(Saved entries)
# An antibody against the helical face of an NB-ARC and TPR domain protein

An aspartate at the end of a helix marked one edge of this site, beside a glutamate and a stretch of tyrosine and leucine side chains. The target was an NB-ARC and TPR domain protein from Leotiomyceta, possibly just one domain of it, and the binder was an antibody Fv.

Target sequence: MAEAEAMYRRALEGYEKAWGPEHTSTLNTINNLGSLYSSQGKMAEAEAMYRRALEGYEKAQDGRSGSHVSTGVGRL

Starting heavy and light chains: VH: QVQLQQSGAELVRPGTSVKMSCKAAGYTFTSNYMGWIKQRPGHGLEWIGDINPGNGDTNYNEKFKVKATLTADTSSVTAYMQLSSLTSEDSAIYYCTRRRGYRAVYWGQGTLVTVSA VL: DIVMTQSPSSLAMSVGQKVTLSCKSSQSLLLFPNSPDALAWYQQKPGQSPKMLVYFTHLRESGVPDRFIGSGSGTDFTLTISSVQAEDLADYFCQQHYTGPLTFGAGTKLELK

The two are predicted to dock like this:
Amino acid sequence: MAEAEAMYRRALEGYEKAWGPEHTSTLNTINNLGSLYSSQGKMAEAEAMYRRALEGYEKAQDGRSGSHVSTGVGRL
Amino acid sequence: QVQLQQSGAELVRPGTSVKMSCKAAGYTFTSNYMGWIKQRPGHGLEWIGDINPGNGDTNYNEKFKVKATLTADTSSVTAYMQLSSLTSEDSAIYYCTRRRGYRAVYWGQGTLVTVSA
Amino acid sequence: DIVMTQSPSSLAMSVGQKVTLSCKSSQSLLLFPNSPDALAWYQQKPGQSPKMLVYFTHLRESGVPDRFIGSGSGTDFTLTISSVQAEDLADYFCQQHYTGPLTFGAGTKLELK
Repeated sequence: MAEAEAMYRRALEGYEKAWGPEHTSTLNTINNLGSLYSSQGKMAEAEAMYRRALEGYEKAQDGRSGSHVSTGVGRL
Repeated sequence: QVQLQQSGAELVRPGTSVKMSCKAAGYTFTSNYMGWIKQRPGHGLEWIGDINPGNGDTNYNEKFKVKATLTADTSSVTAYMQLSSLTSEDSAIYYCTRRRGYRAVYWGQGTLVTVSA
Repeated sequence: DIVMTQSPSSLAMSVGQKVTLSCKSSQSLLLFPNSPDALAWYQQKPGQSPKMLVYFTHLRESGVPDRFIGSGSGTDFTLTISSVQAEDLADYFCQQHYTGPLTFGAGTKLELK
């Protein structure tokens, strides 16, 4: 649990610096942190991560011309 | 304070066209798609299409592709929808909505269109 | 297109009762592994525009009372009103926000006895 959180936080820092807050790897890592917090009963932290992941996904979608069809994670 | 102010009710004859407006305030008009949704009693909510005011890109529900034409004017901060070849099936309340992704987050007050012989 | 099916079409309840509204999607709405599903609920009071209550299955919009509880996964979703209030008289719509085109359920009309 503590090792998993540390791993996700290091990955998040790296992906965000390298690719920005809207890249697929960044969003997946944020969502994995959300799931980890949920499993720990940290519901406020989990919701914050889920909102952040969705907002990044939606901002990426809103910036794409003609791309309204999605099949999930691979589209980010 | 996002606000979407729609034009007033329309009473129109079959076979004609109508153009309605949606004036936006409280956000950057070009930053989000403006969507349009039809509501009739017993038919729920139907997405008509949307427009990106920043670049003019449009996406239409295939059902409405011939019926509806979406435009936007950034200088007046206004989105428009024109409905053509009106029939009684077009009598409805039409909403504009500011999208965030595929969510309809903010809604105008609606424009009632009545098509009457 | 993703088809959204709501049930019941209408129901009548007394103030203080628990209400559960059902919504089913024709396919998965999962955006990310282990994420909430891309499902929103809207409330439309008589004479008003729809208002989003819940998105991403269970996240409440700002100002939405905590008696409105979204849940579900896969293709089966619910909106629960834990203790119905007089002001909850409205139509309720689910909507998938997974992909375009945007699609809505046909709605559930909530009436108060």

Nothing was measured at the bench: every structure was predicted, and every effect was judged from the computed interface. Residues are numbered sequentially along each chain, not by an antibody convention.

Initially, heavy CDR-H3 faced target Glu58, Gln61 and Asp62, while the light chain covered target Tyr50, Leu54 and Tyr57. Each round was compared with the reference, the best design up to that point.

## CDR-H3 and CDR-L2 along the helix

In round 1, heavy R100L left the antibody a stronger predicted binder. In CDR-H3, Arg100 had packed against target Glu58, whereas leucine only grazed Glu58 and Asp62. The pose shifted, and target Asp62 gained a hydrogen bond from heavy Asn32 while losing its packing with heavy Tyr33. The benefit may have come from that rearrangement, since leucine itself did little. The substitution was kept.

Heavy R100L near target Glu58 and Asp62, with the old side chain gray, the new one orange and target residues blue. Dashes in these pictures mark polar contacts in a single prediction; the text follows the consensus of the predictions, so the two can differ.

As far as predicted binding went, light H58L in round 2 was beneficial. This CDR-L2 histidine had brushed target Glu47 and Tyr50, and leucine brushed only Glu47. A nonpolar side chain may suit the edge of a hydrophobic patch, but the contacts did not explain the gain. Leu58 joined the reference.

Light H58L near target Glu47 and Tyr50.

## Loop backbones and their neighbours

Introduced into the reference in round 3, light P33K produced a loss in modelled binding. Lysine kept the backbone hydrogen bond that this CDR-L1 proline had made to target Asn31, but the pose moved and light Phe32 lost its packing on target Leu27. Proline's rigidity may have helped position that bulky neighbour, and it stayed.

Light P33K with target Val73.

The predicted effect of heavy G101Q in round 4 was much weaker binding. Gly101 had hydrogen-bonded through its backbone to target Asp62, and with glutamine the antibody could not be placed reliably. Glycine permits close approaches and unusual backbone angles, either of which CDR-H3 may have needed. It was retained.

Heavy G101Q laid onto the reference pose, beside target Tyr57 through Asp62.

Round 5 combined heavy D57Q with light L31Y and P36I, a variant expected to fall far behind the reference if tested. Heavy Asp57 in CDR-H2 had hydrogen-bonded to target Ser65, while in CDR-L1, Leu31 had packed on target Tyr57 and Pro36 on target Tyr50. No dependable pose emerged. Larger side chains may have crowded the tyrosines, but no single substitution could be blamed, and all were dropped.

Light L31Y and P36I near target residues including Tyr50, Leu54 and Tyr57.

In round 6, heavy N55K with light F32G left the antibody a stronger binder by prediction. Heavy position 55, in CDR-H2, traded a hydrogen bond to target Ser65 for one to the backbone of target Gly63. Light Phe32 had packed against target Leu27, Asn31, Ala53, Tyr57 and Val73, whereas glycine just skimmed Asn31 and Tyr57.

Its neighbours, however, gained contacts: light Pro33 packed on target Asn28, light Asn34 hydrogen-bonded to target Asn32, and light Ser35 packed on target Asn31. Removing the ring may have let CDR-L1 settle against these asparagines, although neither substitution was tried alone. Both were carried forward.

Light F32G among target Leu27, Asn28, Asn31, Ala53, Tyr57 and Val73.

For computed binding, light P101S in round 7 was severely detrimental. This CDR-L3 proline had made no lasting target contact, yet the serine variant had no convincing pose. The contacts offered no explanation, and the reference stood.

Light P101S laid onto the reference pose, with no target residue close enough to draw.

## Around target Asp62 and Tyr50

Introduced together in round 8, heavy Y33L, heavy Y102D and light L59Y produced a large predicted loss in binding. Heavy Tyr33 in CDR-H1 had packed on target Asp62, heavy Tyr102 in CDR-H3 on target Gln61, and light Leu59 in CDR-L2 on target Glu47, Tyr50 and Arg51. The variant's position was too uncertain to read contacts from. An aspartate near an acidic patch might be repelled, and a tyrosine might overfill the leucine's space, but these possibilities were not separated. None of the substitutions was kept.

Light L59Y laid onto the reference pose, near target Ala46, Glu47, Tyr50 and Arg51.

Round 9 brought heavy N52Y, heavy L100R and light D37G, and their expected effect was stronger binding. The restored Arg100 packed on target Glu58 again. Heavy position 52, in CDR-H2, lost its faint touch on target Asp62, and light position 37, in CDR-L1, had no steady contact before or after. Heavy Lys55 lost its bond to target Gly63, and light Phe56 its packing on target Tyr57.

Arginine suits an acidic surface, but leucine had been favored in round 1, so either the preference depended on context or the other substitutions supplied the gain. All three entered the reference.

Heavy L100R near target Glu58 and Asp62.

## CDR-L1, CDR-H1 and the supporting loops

Task instructions: All lines that contain the word "prediction" must be copied from the records above.

Answer to this exercise:
Heavy R100L near target Glu58 and Asp62, with the old side chain gray, the new one orange and target residues blue. Dashes in these pictures mark polar contacts in a single prediction; the text follows the consensus of the predictions, so the two can differ.
In round 6, heavy N55K with light F32G left the antibody a stronger binder by prediction. Heavy position 55, in CDR-H2, traded a hydrogen bond to target Ser65 for one to the backbone of target Gly63. Light Phe32 had packed against target Leu27, Asn31, Ala53, Tyr57 and Val73, whereas glycine just skimmed Asn31 and Tyr57.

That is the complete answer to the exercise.